Cup on Small Foot with Horned Animals and Trees

  • Northwestern Iran (?)
  • Early 1st millennium B.C.
  • Gold
  • H-14.5 D-6
Catalogue Entry

This vessel was hammered from one piece of gold to make a slender cup standing on a small foot with its mouth slightly narrowed. The cup surface is divided into four sections using five twined cord patterns called guillosh. Depicted in each of the upper three sections is a line of horned animals advancing to the right or left with trees as a background. Each animal has large branched horns with peculiar ribbon-like tips, a pointed snout and three wrinkles above the eyelid shown by large arcs. The body is covered with an almost horizontal herringbone pattern. Each background tree has a scale-like pattern on a large trunk, and a herringbone pattern for branches extending horizontally. The top of the trunk is cone-shaped. Around the branches are leaves or fruits in teardrop form with dots. The lower part of the body supported by the foot has an engraved rosette with pointed petals, and a rosette with round ends is found on the outside bottom of the foot.
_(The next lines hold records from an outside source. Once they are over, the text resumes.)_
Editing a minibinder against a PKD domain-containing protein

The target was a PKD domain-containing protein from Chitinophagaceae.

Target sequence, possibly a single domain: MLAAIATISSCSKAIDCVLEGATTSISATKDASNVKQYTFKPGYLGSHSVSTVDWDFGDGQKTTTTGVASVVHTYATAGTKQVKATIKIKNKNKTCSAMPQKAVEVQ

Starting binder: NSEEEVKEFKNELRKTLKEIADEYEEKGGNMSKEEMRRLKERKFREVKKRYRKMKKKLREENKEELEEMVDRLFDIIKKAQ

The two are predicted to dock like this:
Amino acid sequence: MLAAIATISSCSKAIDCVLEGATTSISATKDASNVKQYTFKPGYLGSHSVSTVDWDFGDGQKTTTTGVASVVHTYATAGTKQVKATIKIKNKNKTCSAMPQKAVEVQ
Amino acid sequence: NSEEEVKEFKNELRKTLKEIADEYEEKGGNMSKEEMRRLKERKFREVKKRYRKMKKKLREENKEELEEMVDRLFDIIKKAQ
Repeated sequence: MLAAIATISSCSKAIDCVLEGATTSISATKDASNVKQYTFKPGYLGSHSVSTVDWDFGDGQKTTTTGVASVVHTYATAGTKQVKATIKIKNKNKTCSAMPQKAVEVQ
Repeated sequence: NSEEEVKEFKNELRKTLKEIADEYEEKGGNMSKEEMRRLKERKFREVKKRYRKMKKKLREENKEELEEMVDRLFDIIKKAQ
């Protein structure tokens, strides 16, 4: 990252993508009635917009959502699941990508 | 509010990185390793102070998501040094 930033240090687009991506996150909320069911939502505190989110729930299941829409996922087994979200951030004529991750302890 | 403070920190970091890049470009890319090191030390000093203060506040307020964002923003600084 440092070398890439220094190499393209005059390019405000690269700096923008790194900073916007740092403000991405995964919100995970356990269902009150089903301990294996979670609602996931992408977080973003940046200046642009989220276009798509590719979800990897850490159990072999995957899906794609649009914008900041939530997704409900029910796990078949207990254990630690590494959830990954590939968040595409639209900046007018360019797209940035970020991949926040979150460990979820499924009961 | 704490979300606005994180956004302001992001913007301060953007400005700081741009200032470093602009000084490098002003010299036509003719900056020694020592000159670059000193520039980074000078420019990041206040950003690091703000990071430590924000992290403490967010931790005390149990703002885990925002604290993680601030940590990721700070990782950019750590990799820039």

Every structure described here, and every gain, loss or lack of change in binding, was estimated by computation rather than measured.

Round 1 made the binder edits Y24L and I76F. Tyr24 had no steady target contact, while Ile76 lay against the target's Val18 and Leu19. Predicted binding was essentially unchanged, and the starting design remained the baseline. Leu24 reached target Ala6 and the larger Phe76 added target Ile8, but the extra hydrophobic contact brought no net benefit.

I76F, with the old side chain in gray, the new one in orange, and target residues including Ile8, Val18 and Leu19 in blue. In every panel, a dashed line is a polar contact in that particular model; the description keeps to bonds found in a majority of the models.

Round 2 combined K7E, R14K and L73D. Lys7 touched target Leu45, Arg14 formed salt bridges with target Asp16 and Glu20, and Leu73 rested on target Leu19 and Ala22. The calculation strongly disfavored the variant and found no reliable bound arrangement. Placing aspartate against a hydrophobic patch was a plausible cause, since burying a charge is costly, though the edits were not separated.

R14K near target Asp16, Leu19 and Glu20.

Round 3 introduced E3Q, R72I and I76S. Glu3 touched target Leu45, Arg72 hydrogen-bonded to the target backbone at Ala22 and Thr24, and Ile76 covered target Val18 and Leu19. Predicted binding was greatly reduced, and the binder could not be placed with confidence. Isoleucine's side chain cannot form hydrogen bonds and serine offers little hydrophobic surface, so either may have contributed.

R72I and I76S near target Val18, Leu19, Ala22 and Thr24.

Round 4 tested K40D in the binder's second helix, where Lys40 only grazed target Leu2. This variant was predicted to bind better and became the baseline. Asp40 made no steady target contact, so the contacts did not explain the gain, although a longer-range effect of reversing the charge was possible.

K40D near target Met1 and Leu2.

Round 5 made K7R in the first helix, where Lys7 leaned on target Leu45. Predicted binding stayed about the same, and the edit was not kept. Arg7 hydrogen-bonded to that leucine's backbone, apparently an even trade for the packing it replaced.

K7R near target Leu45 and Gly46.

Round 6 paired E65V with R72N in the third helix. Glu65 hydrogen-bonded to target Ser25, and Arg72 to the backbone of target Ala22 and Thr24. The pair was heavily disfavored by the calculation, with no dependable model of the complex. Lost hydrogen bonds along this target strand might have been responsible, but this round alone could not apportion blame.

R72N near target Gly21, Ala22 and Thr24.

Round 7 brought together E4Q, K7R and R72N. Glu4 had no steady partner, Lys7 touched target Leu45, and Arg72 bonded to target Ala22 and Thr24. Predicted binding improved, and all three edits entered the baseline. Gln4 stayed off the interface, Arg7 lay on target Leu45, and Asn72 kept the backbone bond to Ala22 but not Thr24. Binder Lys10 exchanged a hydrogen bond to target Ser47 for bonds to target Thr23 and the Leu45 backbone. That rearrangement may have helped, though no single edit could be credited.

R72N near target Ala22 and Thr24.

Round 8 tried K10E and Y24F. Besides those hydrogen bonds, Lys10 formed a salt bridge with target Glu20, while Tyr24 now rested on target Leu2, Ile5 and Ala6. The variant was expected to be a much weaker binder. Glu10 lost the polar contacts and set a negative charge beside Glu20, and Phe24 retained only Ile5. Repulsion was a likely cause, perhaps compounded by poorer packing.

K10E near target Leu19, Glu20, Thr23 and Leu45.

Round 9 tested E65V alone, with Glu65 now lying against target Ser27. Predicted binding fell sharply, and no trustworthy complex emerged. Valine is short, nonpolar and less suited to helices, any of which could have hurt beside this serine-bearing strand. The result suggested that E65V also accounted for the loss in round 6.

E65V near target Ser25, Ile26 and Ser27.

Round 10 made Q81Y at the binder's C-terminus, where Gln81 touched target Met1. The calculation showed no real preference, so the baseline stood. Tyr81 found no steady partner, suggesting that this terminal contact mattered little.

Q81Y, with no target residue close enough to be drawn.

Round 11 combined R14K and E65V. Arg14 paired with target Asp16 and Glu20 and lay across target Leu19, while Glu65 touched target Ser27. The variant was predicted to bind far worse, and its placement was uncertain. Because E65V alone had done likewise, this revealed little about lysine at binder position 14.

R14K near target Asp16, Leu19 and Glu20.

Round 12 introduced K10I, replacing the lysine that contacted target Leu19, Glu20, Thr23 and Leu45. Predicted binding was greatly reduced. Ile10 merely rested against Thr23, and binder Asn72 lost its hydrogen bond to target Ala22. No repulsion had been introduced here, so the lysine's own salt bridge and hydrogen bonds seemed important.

These special features the horns of the animal, the face with a pointed nose, wrinkles above the eyelid, the body with horizontal herringbone pattern and the style of the trees are extremely close to features of objects excavated from the tombs of noblemen, considered to date back to the latter half of the 2nd to the early 1st millennium B.C., in the Southern Caspian Sea region of northern Iran, especially Marlik.*1 This region is said to have enjoyed prosperity through trade connecting northern as well as southern Mesopotamia and northwestern Iran at that time, and the diversity in designs for industrial arts shows that there were a variety of trades and workshops in the region. The rosette with pointed petals is a characteristic found in vessels from the 2nd millennium B.C. in the eastern region of the Black Sea.*2 A similar flower pattern is also found in metallic and ceramic ware from the early 1st millennium B.C. in northwest Iran and northern Mesopotamia.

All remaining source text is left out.